**EXERCISE REQUIREMENTS**
Only the count is expected: the number of lines below that contain "MYYKVIYSKEAFKQLKKMDNHNKLYILSWIDKNLEDCNDPYERGKSLKEQFEGSIRYRVGDYRIITDIQVDKSLILVVNIEHRSKVYR".

Items listed in a dataset
------

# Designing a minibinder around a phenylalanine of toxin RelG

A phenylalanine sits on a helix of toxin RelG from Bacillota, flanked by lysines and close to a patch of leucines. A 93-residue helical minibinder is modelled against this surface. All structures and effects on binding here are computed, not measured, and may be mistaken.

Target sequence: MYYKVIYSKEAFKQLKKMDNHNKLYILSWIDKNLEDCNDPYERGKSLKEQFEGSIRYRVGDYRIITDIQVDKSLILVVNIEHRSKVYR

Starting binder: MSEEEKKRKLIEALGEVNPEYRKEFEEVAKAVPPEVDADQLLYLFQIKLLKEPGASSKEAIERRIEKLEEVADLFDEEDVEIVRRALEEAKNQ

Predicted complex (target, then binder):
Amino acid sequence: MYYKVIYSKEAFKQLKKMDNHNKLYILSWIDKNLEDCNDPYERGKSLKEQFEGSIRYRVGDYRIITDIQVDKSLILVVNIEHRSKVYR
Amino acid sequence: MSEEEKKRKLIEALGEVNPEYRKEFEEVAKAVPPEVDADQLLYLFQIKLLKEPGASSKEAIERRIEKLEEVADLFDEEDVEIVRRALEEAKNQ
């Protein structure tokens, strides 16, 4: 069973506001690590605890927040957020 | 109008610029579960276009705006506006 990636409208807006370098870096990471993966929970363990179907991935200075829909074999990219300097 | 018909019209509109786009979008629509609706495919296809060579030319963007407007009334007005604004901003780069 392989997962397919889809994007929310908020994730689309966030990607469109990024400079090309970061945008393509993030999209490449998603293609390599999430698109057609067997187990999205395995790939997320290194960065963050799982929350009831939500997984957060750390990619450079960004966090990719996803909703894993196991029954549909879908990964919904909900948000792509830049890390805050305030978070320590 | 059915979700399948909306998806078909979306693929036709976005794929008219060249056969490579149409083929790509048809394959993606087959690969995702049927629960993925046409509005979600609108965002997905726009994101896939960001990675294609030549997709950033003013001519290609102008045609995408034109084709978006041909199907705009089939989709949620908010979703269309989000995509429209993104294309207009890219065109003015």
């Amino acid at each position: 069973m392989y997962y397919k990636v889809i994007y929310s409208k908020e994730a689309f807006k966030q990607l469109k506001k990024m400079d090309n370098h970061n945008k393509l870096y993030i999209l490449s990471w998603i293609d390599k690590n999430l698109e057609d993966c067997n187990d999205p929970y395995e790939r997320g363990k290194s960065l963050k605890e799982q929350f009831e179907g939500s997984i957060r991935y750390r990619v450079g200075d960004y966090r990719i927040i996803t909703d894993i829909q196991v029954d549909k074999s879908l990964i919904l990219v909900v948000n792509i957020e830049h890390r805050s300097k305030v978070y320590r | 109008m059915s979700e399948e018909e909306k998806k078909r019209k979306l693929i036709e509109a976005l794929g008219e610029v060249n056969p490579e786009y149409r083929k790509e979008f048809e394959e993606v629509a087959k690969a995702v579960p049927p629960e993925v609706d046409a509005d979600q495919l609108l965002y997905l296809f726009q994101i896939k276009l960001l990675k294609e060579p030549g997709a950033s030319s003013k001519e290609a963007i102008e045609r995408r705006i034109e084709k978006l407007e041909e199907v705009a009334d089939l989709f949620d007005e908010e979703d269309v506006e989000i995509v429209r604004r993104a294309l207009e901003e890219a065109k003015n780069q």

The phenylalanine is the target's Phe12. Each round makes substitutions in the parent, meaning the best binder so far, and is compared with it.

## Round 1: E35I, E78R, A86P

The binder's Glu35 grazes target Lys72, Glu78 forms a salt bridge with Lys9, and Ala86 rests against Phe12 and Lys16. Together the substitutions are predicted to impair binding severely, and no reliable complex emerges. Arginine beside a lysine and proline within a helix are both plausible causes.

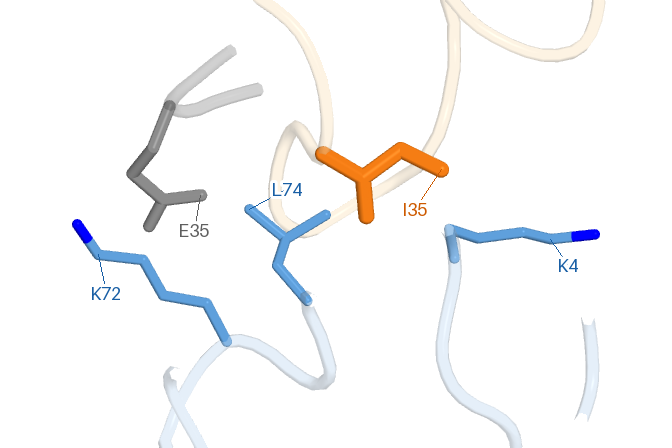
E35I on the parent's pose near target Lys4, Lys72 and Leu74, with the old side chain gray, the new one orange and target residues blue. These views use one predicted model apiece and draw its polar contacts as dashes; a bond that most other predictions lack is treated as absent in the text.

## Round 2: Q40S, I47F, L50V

------

**RESULT FOR THIS EXERCISE**
2